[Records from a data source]
"""

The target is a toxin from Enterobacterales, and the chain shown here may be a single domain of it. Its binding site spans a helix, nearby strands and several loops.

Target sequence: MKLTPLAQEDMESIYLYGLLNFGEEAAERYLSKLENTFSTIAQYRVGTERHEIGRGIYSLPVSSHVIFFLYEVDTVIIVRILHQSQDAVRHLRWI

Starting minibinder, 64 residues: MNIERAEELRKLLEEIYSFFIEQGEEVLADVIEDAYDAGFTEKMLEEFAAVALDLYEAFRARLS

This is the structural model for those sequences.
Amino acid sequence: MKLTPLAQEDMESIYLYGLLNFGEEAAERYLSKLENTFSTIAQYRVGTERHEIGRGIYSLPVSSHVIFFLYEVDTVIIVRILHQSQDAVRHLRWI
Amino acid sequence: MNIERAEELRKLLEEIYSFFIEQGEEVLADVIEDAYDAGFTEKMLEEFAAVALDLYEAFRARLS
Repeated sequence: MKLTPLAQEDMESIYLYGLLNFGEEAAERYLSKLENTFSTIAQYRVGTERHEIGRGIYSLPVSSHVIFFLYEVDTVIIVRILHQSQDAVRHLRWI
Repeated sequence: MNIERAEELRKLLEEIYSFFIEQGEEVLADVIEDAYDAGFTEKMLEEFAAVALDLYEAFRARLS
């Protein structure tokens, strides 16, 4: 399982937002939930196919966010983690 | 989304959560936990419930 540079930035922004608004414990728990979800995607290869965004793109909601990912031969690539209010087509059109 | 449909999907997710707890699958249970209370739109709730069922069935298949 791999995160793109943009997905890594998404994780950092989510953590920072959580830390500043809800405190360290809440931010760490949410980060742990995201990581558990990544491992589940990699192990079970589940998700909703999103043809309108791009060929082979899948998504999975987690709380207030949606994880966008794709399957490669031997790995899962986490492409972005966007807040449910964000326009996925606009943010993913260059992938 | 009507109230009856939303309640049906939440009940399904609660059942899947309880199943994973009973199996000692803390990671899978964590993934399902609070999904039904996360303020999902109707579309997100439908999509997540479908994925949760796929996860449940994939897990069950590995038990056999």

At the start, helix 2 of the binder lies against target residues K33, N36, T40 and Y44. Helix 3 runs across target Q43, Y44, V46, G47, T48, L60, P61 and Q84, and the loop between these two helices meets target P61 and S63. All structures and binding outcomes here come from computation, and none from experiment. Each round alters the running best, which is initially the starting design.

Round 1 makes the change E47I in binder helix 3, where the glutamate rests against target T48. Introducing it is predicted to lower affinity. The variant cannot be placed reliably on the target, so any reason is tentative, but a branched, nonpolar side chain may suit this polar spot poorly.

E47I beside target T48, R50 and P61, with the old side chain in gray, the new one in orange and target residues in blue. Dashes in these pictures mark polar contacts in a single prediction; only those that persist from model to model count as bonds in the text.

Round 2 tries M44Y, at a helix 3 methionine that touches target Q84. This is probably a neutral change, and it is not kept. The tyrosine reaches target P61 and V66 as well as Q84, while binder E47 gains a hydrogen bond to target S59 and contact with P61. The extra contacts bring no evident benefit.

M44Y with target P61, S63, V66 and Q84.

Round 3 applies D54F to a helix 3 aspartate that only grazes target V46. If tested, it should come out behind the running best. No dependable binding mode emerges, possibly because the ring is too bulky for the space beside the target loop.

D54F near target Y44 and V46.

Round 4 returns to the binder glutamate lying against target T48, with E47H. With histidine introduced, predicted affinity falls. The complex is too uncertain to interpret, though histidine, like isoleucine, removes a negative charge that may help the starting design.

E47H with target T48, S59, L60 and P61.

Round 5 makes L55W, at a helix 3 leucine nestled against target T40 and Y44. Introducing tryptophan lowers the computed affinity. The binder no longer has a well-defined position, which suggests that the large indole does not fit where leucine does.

"""

**WORK REQUEST**
What you return must be an exact retyping of the lines above starting at the line with "Round 3 applies" and ending at the line with "D54F near target Y44 and V46.", and nothing besides.

**ANSWER SPACE**
Round 3 applies D54F to a helix 3 aspartate that only grazes target V46. If tested, it should come out behind the running best. No dependable binding mode emerges, possibly because the ring is too bulky for the space beside the target loop.

D54F near target Y44 and V46.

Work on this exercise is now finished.